# WHAT YOU NEED TO DO
Begin at the line below that has "Binder Ala43→Ile with". Stop after the line that has "Binder Val47→Met with", repeating each line exactly and leaving out the pictures.

►

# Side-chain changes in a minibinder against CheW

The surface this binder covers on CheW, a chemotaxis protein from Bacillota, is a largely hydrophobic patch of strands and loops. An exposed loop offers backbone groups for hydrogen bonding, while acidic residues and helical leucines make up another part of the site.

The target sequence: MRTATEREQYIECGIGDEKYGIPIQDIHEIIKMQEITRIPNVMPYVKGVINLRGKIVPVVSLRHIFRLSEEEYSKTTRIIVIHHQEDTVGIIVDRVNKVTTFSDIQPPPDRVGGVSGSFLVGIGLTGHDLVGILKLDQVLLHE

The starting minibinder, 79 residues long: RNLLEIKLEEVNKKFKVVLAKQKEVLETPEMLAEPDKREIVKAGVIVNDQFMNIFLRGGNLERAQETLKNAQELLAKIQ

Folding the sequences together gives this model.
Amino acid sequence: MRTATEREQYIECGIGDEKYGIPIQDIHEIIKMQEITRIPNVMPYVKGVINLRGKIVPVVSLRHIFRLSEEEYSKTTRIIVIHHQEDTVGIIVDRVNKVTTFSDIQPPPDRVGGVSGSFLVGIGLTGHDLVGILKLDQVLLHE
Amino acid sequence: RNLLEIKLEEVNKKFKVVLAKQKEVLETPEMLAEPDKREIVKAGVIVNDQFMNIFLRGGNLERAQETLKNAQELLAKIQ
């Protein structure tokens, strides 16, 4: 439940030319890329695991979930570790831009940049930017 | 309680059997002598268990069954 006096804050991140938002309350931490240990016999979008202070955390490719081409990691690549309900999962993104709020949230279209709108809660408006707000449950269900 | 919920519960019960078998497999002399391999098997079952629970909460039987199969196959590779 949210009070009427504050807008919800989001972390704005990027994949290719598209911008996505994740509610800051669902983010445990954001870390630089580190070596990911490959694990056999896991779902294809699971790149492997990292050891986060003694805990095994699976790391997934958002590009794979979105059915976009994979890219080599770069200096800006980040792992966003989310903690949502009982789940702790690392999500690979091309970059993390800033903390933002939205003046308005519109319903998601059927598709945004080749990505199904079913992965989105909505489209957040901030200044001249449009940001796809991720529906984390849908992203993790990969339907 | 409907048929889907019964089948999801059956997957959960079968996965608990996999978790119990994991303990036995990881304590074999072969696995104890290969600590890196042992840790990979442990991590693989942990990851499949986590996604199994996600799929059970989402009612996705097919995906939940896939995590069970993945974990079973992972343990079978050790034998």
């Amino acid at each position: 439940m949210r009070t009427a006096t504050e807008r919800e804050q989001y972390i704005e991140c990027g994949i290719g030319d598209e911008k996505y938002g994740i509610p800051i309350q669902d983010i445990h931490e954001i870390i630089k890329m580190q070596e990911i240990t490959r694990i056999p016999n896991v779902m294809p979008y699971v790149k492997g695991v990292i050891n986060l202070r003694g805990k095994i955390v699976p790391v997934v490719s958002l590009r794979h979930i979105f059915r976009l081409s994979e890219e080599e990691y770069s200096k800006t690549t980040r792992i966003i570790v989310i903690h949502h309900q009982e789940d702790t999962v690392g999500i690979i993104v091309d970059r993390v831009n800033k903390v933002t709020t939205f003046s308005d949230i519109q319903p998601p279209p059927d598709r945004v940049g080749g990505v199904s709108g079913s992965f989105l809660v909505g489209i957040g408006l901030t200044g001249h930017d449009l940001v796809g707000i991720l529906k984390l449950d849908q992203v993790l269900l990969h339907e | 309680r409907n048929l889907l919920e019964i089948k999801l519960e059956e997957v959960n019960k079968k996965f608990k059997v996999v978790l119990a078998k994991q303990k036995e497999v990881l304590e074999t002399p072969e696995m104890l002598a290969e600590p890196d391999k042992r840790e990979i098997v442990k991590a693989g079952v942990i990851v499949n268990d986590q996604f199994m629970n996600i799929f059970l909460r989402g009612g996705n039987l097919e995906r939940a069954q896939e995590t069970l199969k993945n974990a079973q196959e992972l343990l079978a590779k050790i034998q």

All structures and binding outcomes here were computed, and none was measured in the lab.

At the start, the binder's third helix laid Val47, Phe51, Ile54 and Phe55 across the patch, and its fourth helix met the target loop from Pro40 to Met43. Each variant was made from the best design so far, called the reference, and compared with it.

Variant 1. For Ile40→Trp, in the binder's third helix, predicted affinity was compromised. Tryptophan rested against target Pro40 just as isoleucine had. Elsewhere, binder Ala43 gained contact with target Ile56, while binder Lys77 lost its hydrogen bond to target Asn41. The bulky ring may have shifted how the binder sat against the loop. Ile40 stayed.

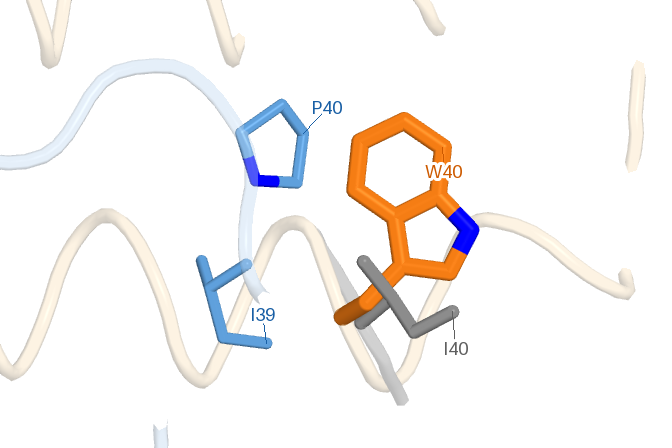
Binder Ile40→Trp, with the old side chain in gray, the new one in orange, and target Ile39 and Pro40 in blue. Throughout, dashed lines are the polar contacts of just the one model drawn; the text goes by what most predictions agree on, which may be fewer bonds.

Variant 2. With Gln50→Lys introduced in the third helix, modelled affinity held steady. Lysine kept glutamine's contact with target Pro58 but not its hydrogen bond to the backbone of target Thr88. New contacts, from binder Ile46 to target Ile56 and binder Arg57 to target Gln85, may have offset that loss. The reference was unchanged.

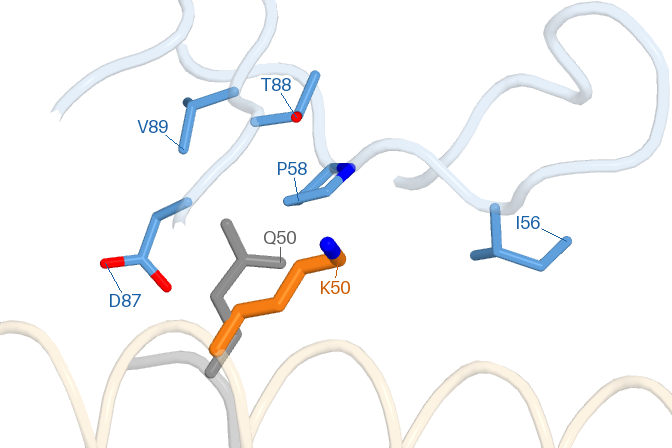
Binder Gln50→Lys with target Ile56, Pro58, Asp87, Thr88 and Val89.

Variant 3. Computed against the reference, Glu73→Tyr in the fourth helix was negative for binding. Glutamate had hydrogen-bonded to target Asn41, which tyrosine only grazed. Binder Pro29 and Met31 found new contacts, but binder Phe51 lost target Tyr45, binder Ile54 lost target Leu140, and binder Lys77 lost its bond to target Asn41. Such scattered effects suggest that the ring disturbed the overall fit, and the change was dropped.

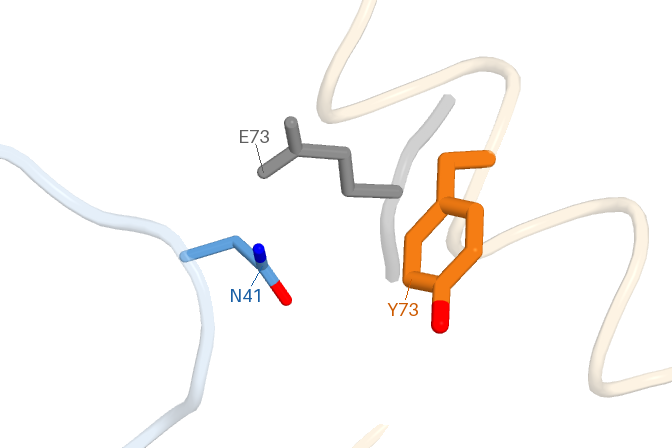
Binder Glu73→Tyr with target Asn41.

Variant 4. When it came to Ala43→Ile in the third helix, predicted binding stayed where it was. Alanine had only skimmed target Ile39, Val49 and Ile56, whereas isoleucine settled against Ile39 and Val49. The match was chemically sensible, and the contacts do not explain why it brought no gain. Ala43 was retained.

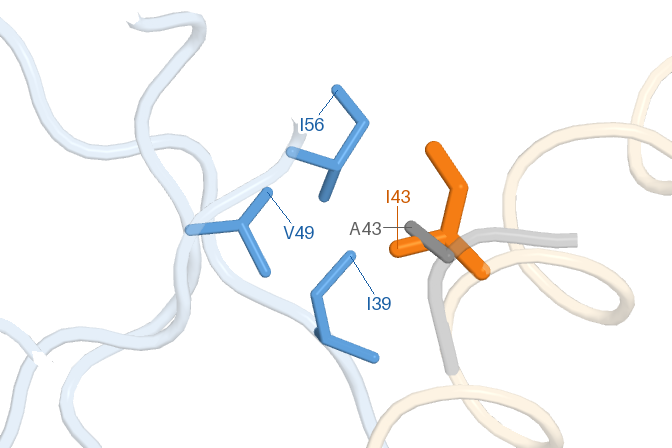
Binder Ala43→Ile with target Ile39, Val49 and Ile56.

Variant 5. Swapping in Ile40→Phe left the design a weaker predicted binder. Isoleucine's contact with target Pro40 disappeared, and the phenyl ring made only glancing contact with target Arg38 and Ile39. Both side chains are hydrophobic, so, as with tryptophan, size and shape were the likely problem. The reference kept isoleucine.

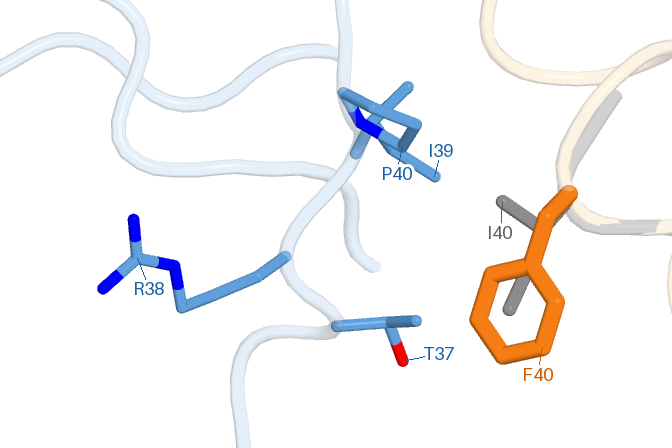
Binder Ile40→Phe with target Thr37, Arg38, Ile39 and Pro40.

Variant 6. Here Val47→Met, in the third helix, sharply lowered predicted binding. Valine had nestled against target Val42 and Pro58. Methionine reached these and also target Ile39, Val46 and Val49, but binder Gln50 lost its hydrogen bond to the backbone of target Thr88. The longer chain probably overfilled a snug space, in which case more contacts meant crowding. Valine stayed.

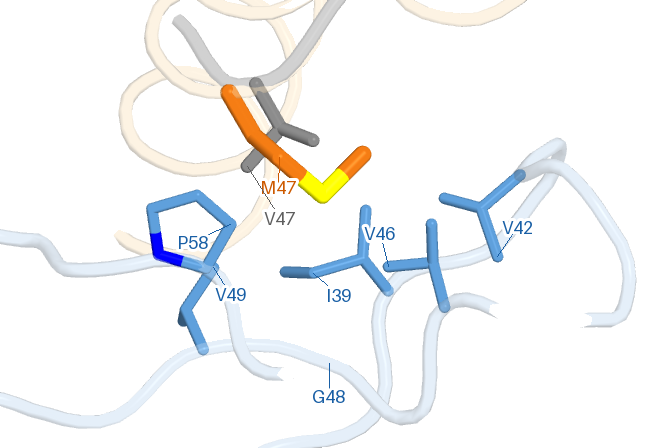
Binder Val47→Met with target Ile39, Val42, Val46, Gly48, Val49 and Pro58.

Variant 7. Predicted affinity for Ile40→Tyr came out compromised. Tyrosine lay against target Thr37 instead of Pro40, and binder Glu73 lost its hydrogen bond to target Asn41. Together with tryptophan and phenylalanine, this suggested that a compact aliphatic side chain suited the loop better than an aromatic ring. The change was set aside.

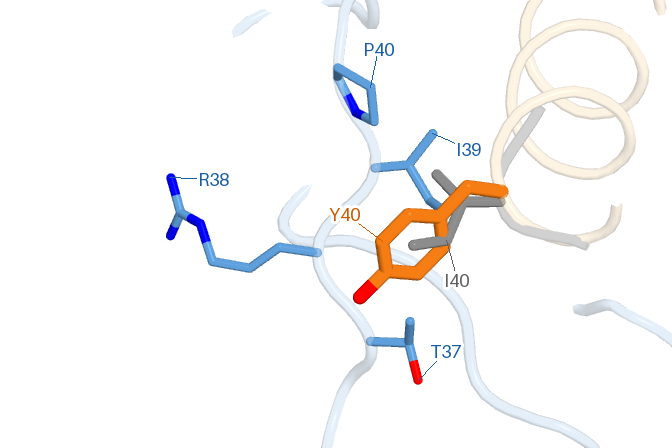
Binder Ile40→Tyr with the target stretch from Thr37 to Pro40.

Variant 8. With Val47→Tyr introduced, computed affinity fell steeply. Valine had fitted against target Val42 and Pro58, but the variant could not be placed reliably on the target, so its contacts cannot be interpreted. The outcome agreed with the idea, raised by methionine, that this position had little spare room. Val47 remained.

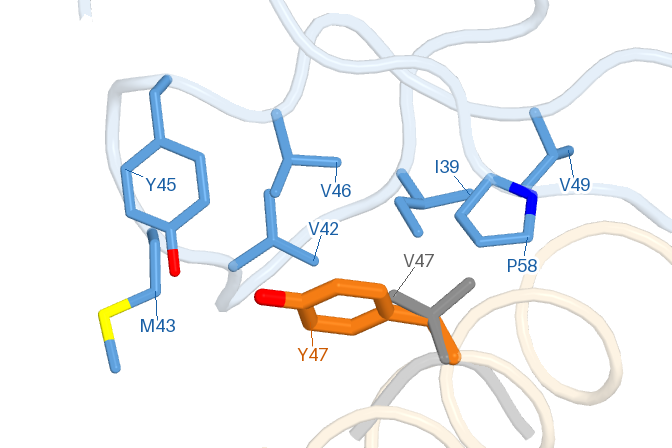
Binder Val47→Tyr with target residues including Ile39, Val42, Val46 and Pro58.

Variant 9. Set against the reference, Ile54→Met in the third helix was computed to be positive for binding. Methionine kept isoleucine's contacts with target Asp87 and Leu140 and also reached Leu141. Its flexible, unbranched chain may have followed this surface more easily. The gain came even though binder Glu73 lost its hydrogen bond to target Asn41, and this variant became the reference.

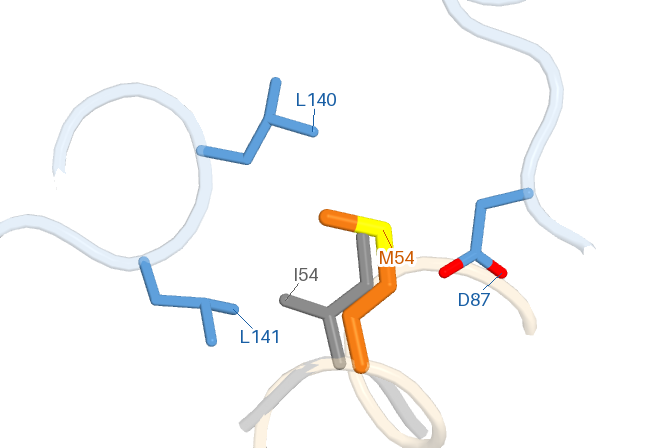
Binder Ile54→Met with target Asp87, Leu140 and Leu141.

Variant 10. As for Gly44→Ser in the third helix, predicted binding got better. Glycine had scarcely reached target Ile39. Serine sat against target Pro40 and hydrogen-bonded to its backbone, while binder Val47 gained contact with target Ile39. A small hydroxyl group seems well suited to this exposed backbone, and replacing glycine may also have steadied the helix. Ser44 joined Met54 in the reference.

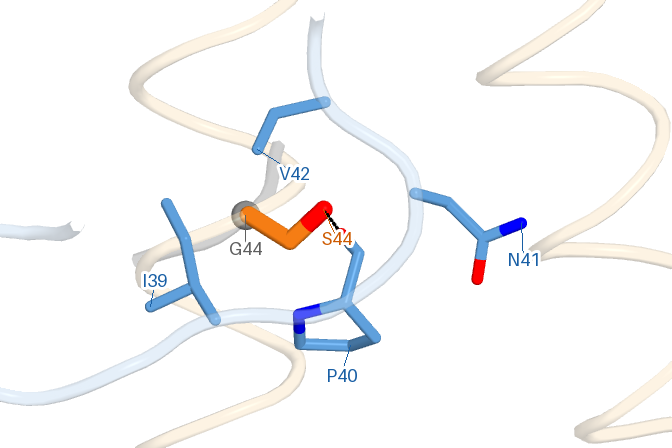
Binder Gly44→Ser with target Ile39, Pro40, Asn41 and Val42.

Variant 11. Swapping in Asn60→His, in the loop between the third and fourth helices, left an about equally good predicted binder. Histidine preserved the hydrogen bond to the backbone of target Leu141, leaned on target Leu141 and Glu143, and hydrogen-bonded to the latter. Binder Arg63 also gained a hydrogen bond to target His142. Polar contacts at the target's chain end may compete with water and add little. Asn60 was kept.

◄

# SOLUTION TO THIS PROBLEM
Binder Ala43→Ile with target Ile39, Val49 and Ile56.

Variant 5. Swapping in Ile40→Phe left the design a weaker predicted binder. Isoleucine's contact with target Pro40 disappeared, and the phenyl ring made only glancing contact with target Arg38 and Ile39. Both side chains are hydrophobic, so, as with tryptophan, size and shape were the likely problem. The reference kept isoleucine.

Binder Ile40→Phe with target Thr37, Arg38, Ile39 and Pro40.

Variant 6. Here Val47→Met, in the third helix, sharply lowered predicted binding. Valine had nestled against target Val42 and Pro58. Methionine reached these and also target Ile39, Val46 and Val49, but binder Gln50 lost its hydrogen bond to the backbone of target Thr88. The longer chain probably overfilled a snug space, in which case more contacts meant crowding. Valine stayed.

Binder Val47→Met with target Ile39, Val42, Val46, Gly48, Val49 and Pro58.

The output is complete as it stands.